[Data shown — start]
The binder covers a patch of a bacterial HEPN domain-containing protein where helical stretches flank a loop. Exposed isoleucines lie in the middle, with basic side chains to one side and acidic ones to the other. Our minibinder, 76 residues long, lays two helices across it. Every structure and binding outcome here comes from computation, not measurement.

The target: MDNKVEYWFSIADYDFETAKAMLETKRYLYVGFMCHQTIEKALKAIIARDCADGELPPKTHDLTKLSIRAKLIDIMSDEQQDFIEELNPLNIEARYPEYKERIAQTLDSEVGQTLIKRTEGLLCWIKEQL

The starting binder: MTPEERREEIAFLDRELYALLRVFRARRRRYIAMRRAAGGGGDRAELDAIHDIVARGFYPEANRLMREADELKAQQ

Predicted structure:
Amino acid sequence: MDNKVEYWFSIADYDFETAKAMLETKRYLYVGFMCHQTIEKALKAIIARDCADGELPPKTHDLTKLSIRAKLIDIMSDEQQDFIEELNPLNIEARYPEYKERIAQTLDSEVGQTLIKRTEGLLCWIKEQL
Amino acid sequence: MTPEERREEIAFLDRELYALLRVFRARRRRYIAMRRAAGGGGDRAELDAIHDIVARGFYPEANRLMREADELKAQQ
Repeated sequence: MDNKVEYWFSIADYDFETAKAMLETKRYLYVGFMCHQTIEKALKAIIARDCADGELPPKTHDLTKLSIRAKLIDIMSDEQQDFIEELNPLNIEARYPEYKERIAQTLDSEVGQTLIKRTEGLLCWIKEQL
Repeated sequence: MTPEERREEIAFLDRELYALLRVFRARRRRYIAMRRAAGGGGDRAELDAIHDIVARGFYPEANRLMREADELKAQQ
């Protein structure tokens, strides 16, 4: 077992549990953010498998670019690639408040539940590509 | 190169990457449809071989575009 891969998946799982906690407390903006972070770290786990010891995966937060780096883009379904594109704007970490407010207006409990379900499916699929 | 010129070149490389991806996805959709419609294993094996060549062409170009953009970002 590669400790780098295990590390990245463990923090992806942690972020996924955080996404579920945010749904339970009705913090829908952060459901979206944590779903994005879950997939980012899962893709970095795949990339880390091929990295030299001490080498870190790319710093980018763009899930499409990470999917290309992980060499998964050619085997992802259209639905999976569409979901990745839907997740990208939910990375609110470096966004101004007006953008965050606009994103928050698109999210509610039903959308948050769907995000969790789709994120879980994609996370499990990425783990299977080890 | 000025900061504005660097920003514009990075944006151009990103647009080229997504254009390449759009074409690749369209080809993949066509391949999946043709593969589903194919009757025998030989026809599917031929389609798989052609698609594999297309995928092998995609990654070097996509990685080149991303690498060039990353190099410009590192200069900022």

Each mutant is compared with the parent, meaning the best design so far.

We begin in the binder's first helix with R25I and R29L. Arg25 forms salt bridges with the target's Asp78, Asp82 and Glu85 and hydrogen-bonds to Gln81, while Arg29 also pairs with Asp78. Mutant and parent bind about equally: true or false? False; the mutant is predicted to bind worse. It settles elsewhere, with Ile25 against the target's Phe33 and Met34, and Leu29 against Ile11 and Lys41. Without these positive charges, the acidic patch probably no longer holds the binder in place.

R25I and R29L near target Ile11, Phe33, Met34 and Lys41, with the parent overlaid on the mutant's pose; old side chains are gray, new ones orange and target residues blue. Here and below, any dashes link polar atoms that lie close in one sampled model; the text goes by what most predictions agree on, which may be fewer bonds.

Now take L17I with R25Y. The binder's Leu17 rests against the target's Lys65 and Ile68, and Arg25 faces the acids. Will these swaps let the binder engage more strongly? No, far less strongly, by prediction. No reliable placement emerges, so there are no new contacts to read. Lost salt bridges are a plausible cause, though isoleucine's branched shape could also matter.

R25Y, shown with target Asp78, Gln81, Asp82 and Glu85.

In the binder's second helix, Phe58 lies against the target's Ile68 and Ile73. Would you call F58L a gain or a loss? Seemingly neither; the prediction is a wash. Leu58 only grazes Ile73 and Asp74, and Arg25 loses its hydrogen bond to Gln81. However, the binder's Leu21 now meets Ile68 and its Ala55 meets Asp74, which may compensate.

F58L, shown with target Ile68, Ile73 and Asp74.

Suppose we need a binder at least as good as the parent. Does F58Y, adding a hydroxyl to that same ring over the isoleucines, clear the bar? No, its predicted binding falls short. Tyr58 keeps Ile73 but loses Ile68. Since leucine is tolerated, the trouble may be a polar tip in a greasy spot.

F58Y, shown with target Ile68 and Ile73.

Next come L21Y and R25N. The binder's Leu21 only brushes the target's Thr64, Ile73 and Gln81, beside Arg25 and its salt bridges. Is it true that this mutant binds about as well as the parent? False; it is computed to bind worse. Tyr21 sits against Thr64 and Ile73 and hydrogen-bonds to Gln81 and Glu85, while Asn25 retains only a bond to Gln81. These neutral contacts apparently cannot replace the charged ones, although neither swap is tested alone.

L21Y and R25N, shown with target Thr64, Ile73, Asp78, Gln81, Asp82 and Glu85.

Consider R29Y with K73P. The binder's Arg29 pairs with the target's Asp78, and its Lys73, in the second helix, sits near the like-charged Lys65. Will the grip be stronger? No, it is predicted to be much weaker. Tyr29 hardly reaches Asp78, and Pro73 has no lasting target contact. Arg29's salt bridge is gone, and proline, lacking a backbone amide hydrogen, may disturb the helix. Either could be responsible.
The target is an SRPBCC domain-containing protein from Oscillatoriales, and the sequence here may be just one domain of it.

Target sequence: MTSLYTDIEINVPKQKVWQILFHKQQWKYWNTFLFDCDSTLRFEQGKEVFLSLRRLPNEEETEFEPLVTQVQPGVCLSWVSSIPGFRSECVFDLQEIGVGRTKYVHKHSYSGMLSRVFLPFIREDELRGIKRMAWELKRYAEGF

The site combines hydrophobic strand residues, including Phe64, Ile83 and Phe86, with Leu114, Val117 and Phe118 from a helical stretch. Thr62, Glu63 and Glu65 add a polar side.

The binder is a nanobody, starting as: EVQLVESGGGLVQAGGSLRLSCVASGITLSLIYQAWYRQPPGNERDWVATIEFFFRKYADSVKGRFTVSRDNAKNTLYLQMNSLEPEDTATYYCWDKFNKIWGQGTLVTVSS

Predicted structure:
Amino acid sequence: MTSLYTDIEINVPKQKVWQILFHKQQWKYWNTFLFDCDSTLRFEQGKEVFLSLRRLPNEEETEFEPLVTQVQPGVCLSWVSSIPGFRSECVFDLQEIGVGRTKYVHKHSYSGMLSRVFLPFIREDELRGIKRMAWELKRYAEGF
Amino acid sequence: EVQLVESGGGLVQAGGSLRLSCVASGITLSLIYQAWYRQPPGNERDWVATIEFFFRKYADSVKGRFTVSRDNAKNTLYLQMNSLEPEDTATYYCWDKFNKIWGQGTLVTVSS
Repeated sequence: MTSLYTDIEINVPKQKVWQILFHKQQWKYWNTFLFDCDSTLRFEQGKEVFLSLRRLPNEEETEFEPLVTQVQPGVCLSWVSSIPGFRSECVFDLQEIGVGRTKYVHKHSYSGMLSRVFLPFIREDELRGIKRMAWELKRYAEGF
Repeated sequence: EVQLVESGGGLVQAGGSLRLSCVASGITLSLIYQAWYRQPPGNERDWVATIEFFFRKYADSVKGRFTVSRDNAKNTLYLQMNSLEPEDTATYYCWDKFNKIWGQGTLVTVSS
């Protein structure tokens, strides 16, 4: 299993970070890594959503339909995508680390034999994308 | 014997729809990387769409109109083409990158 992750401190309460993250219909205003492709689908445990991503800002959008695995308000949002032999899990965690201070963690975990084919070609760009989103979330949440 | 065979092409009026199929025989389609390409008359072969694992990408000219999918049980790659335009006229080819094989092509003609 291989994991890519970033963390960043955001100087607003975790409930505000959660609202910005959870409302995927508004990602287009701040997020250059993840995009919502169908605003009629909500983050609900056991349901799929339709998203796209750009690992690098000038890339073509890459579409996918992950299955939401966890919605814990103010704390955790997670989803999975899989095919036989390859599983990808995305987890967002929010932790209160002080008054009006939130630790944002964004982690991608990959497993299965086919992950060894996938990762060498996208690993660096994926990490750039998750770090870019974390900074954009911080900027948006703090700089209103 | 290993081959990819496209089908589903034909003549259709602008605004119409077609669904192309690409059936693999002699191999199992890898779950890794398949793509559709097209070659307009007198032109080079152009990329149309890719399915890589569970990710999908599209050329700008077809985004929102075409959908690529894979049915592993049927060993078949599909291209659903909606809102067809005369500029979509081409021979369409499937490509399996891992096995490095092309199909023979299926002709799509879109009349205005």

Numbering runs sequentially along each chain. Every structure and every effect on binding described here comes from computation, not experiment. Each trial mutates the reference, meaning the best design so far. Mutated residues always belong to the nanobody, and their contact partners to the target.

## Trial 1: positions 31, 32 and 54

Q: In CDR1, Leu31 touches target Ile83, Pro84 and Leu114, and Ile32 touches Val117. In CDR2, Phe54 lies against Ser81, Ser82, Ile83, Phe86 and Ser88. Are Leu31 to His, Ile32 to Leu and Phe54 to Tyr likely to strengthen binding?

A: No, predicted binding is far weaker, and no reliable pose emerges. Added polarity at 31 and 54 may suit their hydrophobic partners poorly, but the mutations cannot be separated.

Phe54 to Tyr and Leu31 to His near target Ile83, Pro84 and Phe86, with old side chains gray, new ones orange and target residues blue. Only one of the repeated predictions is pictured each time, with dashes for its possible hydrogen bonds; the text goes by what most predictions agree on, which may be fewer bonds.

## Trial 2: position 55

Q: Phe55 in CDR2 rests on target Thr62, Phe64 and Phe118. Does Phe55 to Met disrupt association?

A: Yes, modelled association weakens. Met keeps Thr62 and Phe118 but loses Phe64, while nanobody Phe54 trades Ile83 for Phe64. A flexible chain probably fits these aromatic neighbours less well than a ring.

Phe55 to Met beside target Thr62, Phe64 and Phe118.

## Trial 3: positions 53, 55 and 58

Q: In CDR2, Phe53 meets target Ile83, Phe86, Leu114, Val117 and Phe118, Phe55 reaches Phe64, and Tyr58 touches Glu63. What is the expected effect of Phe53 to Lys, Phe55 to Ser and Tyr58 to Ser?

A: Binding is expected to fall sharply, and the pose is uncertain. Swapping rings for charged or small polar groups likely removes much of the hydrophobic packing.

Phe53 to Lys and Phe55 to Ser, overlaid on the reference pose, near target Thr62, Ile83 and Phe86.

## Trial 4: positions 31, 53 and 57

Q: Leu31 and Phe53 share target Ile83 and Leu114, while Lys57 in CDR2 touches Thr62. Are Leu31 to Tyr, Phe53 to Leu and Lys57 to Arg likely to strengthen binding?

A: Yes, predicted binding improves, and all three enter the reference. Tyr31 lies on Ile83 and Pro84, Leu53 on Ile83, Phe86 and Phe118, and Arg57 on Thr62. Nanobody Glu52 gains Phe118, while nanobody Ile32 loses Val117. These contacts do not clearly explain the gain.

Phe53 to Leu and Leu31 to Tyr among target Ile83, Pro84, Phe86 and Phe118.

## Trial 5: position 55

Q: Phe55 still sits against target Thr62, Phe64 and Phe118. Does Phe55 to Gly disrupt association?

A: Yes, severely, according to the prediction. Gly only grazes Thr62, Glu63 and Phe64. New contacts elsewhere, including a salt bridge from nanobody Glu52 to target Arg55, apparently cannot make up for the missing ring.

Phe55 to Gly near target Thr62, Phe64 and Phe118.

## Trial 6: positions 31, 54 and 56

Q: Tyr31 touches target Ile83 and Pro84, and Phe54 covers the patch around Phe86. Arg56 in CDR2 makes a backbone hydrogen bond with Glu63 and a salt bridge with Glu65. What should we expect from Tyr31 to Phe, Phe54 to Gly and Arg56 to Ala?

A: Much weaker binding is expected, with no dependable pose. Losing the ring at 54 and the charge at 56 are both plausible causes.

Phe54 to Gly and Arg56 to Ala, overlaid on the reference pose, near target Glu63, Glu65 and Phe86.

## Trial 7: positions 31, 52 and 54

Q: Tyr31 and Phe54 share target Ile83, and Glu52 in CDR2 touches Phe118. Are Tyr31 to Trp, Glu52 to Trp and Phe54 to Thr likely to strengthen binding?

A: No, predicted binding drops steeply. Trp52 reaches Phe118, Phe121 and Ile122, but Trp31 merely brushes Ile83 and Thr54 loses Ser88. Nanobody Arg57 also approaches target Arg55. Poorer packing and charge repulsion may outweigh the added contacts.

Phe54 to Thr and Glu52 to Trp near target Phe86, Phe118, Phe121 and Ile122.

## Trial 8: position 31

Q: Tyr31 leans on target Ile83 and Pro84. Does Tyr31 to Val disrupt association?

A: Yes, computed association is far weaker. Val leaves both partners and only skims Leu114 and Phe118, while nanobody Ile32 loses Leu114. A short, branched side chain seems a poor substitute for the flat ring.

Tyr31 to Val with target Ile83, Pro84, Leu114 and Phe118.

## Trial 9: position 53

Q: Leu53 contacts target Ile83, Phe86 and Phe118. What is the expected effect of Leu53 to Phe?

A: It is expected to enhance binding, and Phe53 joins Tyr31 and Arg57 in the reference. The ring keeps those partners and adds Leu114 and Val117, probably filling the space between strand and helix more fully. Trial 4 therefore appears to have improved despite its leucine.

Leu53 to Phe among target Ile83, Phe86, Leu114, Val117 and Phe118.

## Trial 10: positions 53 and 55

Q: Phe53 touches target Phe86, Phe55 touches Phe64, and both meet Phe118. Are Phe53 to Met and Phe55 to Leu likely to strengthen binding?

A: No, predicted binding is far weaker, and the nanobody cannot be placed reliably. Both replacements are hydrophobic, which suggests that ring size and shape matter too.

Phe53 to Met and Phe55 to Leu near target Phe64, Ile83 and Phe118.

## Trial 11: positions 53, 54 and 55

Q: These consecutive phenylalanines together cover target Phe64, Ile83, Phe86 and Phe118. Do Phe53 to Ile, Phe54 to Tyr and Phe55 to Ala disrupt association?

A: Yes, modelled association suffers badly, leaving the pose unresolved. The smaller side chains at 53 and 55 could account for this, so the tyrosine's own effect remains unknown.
[Data shown — finish]
> _Problem_
Count every line above that holds the string "goes" and give the total, nothing more.

> _Reply_
2